Activity
Every line of the entries below that includes "CTERM" belongs in the answer, copied as written.

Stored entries
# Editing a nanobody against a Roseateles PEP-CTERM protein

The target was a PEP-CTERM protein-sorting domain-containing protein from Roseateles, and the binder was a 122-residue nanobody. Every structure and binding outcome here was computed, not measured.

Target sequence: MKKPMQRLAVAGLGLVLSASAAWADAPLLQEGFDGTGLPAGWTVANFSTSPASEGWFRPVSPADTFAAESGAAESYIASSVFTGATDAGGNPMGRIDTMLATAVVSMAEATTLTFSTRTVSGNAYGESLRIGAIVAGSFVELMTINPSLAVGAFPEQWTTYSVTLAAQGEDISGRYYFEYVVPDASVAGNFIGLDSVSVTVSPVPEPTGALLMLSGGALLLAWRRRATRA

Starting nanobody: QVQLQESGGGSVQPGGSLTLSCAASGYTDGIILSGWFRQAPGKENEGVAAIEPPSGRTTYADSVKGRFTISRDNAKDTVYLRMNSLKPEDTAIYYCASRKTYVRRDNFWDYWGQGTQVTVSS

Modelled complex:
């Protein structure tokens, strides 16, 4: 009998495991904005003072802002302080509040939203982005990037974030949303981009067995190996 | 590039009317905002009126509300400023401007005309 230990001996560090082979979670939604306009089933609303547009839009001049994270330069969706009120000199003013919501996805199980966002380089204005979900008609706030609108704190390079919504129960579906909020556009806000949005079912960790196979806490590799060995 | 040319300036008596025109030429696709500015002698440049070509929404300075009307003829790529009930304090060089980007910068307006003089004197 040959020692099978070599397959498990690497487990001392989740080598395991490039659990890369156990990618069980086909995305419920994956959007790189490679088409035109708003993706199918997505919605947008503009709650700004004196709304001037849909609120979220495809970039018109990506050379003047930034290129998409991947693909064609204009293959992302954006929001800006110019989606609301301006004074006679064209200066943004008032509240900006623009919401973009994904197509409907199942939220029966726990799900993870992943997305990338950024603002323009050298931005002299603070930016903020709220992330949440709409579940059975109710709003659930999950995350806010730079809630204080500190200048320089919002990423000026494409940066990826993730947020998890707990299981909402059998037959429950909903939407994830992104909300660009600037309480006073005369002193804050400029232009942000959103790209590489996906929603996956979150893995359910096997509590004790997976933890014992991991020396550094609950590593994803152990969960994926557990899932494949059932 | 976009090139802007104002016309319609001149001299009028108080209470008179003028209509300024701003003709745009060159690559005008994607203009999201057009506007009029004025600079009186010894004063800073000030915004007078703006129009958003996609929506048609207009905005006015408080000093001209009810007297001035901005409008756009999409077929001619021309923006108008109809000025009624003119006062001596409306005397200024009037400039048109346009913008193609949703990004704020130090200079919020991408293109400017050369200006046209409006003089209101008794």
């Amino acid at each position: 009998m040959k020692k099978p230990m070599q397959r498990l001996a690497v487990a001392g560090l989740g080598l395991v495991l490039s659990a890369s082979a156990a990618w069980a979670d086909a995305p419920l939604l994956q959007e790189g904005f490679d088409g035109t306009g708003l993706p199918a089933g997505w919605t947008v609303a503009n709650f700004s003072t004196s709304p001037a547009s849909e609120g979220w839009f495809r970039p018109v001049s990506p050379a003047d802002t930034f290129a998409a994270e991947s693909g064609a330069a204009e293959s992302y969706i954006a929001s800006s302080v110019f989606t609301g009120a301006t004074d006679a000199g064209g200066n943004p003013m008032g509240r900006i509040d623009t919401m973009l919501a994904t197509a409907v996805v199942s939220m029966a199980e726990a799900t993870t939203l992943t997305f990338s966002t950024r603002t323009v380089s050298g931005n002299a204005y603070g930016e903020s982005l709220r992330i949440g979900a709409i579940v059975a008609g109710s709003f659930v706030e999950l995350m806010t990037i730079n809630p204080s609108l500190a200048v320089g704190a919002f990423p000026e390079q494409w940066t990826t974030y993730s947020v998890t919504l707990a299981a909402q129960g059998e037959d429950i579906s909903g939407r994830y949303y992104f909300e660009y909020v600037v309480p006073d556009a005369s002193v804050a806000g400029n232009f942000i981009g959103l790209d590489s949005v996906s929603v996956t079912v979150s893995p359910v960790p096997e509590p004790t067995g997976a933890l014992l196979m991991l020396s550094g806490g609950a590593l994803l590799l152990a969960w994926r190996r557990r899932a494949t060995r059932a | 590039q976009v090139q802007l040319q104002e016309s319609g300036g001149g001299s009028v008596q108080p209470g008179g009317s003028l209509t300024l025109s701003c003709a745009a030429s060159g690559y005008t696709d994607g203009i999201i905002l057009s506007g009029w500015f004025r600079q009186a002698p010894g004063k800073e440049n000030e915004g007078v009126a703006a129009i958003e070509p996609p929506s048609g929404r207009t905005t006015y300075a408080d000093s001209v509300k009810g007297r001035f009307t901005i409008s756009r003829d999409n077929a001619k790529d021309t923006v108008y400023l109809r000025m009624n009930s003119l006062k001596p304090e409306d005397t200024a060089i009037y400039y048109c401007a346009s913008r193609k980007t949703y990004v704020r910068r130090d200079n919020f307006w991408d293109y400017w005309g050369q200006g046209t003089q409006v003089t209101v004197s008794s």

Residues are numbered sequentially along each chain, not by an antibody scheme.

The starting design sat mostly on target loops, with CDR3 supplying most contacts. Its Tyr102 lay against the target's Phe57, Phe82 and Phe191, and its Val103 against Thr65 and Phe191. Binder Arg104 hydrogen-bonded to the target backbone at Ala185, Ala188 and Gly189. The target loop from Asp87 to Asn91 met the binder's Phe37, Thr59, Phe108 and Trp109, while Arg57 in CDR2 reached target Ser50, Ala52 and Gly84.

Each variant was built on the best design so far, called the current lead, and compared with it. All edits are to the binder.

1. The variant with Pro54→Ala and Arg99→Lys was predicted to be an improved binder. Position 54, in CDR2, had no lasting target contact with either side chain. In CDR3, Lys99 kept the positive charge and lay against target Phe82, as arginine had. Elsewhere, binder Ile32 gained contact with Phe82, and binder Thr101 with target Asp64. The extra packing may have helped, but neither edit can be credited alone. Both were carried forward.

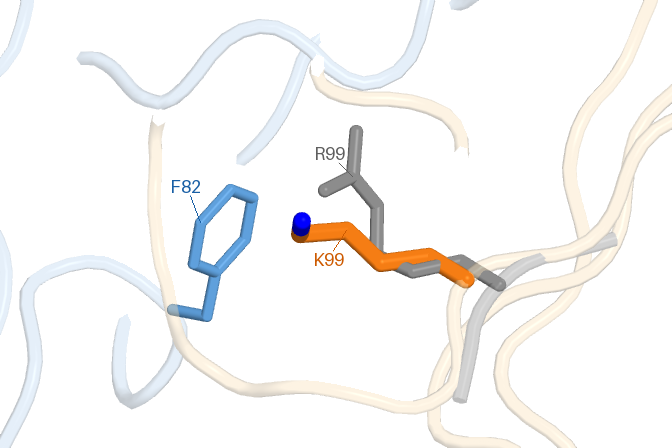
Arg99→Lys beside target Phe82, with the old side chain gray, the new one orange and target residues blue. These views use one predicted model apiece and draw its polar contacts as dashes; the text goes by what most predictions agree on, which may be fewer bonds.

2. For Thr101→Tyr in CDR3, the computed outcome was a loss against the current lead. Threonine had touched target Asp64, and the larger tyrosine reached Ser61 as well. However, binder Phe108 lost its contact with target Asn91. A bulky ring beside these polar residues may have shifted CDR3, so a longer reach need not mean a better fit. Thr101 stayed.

Exercise output
# Editing a nanobody against a Roseateles PEP-CTERM protein
The target was a PEP-CTERM protein-sorting domain-containing protein from Roseateles, and the binder was a 122-residue nanobody. Every structure and binding outcome here was computed, not measured.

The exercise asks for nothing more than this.